You might say that the confirmation by the Holy Spirit and from others are by nature subjective and are therefore prone to error and might lead us astray. Truth is that reading, studying, and interpreting the Bible is also often subjective and prone to error and misunderstanding. Look at the Reformation and all of the different movements that arose over different interpretations of what the Bible says about such things as baptism, salvation, and the sign gifts. Should we stop reading the Bible because of these controversies? Certainly not! In the same way, though it is possible to hear incorrectly, this shouldn’t lead us to stop listening.
9. What does
listening prayer accomplish that God’s Word does not accomplish? When people
enter the listening prayer process and they hear fragments of Scripture, why
does Scripture speak more strongly in listening prayer than it should
ordinarily when reading it?
The Word of God is
extremely powerful whether it is read and studied in the Bible –or– whether God
speaks to a person in a personal way. In theory both ways of receiving a word
from God can be equally powerful.
The condition a
word from God is received in can make a difference in how the it impacts us. If
a person is in deep desperation due to an extremely deep personal struggle, in
an extreme situation such as his life being in danger, or agonizing over a
decision, ... a word that comes from God will in all likelihood impact a person
more than one that is read in the midst of a peaceful uneventful day.
When God created
the heavens and the earth and everything that the eyes can see, He did it by
speaking it into existence. He said, “let there be ______ and it came into
being.” When God speaks to man or woman who is struggling with rejection, feelings
of insignificance, shame, self hatred, etc. and communicates, “You are my Beloved and My pleasure rests on
you” the same principle as in creation can occur. That which did not
formally exist can be called into existence and make something new (rejection
can be transformed into a sense of acceptance, insignificance can be
transformed into significance, shame can be transformed into well being,
self-hatred can be transformed into a sense of being loved). Since it is
specifically applied to a desperate point of need at a specific moment in time
it can impact the person in a much greater way than memorizing 2 Corinthians
5:17 because it’s the next verse in the Topical Memory System. http://www.navpress.com/product/9781576839973/
There are two
different words in Greek that are translated as the knowledge. “The two words generally
translated as 'knowledge' are 'gnosis' and 'epignosis'. Whereas 'gnosis'
conveys the idea of just 'knowing', 'epignosis' is a knowledge that involves a
'full discernment', which is 'to become fully acquainted with' or to have a
full understanding of something” (See source).

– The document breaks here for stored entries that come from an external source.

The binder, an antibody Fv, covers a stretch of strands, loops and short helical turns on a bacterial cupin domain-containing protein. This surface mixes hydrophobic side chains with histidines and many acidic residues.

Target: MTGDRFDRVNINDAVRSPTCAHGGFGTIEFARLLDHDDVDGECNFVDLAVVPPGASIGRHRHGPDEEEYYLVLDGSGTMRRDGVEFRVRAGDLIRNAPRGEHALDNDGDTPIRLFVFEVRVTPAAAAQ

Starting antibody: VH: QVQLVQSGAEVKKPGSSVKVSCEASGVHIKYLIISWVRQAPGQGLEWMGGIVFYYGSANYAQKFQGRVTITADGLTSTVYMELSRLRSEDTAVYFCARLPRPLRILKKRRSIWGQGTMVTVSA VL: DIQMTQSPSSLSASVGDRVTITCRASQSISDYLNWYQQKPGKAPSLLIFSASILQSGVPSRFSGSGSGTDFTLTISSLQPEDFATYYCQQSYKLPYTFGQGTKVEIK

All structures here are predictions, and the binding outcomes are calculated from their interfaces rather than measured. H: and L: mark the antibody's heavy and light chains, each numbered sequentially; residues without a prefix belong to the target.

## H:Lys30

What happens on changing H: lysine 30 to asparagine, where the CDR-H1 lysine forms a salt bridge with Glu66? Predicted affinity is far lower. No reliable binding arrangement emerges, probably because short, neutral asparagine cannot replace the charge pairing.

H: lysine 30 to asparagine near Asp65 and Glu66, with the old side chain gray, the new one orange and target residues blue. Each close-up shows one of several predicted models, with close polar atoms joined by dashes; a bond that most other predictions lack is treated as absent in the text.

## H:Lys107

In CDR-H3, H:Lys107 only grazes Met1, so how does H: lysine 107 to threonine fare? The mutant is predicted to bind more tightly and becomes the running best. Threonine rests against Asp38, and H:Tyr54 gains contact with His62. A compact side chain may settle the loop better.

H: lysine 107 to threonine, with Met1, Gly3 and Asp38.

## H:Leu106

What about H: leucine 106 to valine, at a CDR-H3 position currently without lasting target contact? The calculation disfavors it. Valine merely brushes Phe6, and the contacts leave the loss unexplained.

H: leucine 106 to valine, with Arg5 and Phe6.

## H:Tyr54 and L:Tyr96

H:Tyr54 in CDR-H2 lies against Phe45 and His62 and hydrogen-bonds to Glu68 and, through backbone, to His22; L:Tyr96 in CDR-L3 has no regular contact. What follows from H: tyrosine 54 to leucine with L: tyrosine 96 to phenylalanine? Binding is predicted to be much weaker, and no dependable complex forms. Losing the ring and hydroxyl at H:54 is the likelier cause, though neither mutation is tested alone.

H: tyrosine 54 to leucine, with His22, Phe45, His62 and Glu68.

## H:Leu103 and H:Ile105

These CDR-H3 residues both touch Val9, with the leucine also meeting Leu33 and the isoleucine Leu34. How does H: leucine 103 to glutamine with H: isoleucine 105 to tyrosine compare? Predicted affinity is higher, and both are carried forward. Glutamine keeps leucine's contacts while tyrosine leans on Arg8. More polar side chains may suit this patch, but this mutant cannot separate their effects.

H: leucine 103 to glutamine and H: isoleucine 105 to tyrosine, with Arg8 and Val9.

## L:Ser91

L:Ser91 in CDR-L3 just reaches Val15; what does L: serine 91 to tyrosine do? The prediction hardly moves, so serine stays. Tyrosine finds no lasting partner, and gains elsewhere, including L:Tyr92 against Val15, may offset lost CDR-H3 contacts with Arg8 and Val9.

Also, take a look as this study when you have a chance.
Epignosis is
experiential knowledge whereas gnosis is cognitive knowledge. A word spoken to
us during a time of seeking God when we are desperate is usually epignosis
knowledge. A passage we read in a Bible reading program will usually be gnosis
knowledge.
10. Why do truths
already spoken in Scripture need to be re-spoken by another process?
They don’t “need
to be re-spoken by another process” to grip us more. I have been reading and
studying the Bible now for more than 40 years. On occasion a verse or passage I
have read over and over and over will grip me in a new way when the Holy Spirit
brings it to my remembrance. This may be in listening prayer, but it can also
happen when I haven’t even prayed through the Listening Prayer Guidelines. I can’t tell you how many times God has “quickened” a word that I “already knew”
and made it much more powerful and transformational to me while in the shower,
driving my car, going to the bathroom, or taking a walk.